New sugar levy recommendations from the former Public Health England (PHE) chief medical officer have been mocked by industry experts as unrealistic.

A report published by PHE just after Sally Davies stepped down called for a applying the sugar levy to other products, threatening manufacturers with plain packaging, requiring convenience stores to provide free water, reducing portion sizes on food-to-go lines, a ban on eating on public transport and an “urgent review” of VAT after Brexit. The health expert also suggested restrictions on flavoured vaping products.

Read more: Customers refuse to change habits due to sugar levy

Davies said children were “drowning in a flood of unhealthy food and drink”. She claimed action was needed as the government is failing its target of halving child obesity by 2030.

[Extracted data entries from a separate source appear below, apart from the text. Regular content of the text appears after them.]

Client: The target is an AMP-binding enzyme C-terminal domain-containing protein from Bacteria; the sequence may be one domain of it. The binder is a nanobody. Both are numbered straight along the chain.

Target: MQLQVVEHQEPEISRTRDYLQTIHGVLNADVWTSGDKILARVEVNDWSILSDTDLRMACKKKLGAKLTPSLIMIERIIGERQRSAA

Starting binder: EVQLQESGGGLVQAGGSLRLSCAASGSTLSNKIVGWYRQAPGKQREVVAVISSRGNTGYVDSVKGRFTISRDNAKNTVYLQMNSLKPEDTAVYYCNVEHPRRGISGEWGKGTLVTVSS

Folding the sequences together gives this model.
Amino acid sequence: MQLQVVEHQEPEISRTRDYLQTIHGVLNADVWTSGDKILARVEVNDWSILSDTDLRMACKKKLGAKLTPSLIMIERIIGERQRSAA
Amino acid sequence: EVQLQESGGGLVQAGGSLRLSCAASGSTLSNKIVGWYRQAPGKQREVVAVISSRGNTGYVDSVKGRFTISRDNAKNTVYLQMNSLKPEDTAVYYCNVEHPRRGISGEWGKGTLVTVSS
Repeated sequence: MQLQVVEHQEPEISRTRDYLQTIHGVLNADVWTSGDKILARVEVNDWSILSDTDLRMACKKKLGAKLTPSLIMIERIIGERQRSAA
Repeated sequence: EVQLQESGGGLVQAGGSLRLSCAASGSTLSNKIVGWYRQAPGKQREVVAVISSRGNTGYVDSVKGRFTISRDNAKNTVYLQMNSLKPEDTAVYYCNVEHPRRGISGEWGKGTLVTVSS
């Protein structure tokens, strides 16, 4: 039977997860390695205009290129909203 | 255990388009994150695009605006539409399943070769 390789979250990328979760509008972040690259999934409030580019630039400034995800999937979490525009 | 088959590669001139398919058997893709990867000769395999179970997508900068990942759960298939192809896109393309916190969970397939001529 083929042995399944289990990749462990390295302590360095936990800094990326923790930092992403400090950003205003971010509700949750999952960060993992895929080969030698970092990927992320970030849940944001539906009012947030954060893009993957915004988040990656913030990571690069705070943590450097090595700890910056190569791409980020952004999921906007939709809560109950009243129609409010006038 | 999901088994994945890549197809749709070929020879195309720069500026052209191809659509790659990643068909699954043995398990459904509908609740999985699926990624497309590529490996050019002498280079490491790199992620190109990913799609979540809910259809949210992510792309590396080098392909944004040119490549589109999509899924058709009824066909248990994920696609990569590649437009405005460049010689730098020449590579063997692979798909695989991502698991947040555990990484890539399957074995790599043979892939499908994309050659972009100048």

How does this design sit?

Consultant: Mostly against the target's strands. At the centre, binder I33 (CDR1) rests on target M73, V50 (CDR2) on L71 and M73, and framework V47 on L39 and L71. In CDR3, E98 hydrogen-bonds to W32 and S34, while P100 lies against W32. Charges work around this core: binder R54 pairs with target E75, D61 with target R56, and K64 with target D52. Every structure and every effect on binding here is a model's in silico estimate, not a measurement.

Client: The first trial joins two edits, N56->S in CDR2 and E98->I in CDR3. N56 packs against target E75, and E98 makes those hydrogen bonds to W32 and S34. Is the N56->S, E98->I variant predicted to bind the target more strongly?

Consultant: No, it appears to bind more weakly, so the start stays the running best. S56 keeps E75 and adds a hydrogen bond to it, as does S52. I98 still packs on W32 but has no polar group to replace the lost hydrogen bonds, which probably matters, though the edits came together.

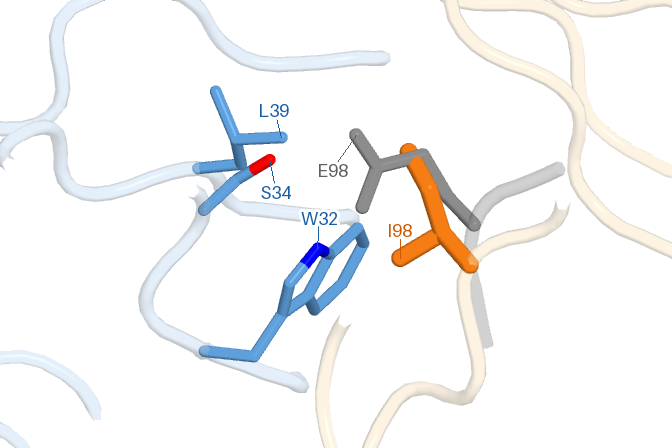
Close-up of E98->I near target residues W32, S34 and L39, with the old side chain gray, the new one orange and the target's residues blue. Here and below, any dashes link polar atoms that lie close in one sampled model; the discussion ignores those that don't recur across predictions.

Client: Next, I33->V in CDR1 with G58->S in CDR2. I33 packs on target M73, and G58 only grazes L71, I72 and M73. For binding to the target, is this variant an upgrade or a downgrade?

However, a policy expert at a leading convenience industry supplier told betterRetailing it was an “unrealistic swansong” of policies she knew were not practical. Speaking at the British Soft Drinks Association’s industry lunch, former BBC political editor Nick Robinson sarcastically suggested they would be Boris Johnson’s flagship policies.

Kamal Thaker, of Stop Shop News in Edgware, argued smaller stores are disproportionately impacted by legislation. “If it is introduced, I think stores smaller than 1,000sq ft should be exempt because they are less able to manage the change,” he explained.